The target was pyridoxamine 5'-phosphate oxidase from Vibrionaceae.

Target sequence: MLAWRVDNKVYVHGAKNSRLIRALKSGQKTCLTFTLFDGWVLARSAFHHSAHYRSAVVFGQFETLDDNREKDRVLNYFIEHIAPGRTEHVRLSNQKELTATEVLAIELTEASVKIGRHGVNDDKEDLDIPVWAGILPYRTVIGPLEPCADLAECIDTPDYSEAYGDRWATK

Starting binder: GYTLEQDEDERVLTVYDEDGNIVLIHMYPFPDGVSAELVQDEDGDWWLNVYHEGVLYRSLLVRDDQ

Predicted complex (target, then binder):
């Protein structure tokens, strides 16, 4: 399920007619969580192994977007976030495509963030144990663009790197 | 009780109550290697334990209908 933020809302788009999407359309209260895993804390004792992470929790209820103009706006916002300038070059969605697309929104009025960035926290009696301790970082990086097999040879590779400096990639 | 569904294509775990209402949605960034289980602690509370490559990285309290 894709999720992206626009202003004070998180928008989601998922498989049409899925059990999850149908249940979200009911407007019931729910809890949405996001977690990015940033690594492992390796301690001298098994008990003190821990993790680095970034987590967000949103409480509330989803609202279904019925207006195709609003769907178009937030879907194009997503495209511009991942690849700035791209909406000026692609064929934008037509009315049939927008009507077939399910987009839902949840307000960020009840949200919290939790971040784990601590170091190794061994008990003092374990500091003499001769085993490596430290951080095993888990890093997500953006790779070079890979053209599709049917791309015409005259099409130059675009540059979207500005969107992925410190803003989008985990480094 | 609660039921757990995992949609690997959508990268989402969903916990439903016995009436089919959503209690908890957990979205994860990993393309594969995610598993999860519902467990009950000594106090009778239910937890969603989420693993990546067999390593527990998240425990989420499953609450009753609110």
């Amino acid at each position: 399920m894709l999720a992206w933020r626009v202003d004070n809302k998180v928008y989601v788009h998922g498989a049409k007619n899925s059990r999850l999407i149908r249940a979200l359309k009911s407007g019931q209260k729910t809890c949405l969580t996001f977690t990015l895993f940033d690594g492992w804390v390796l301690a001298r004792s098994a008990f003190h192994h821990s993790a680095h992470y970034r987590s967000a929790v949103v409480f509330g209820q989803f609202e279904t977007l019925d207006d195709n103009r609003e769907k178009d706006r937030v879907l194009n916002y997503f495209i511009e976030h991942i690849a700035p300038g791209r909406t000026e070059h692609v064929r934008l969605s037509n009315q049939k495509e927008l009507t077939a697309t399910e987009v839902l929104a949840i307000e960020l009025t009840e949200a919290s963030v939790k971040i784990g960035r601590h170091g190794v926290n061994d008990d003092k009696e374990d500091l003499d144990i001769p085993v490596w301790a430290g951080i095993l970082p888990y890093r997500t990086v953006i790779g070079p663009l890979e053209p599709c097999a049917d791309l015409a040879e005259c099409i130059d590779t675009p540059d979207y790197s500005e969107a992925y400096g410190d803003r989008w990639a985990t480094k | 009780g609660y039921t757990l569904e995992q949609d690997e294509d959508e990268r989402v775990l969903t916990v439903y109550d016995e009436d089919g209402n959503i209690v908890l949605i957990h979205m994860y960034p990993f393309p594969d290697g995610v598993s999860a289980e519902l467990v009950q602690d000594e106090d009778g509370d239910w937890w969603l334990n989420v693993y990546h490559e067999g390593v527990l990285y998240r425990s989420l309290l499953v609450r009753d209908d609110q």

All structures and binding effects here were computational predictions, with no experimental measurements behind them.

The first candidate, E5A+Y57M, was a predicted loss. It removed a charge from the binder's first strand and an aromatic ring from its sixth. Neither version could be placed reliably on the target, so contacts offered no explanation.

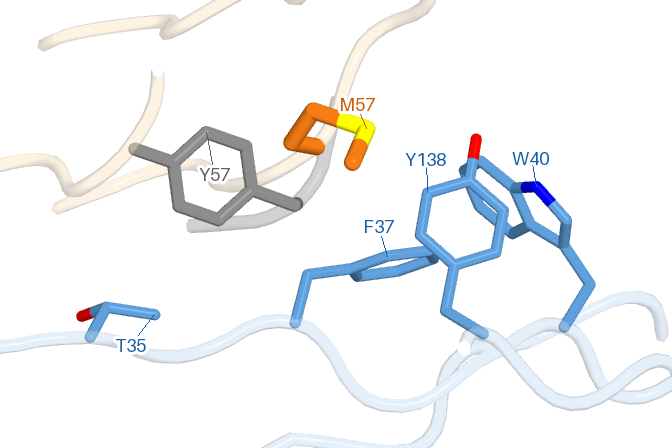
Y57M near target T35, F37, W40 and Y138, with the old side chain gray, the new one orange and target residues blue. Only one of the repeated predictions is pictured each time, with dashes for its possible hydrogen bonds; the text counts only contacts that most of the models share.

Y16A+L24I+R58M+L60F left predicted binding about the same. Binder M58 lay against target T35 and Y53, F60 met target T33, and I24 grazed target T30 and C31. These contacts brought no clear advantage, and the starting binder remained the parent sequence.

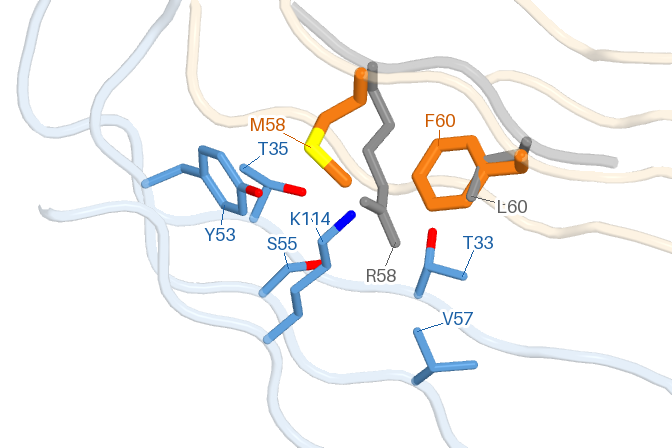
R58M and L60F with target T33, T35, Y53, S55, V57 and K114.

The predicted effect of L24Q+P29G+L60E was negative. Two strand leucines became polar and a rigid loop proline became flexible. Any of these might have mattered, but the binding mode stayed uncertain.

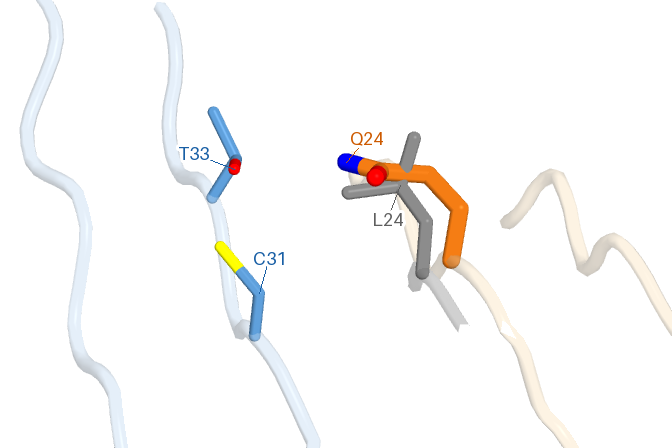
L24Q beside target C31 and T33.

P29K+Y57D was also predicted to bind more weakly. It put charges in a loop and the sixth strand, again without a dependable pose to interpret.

Your goal:
Check each line above for the string "contacts" and return those that contain it.

Expected output:
The first candidate, E5A+Y57M, was a predicted loss. It removed a charge from the binder's first strand and an aromatic ring from its sixth. Neither version could be placed reliably on the target, so contacts offered no explanation.
Y57M near target T35, F37, W40 and Y138, with the old side chain gray, the new one orange and target residues blue. Only one of the repeated predictions is pictured each time, with dashes for its possible hydrogen bonds; the text counts only contacts that most of the models share.
Y16A+L24I+R58M+L60F left predicted binding about the same. Binder M58 lay against target T35 and Y53, F60 met target T33, and I24 grazed target T30 and C31. These contacts brought no clear advantage, and the starting binder remained the parent sequence.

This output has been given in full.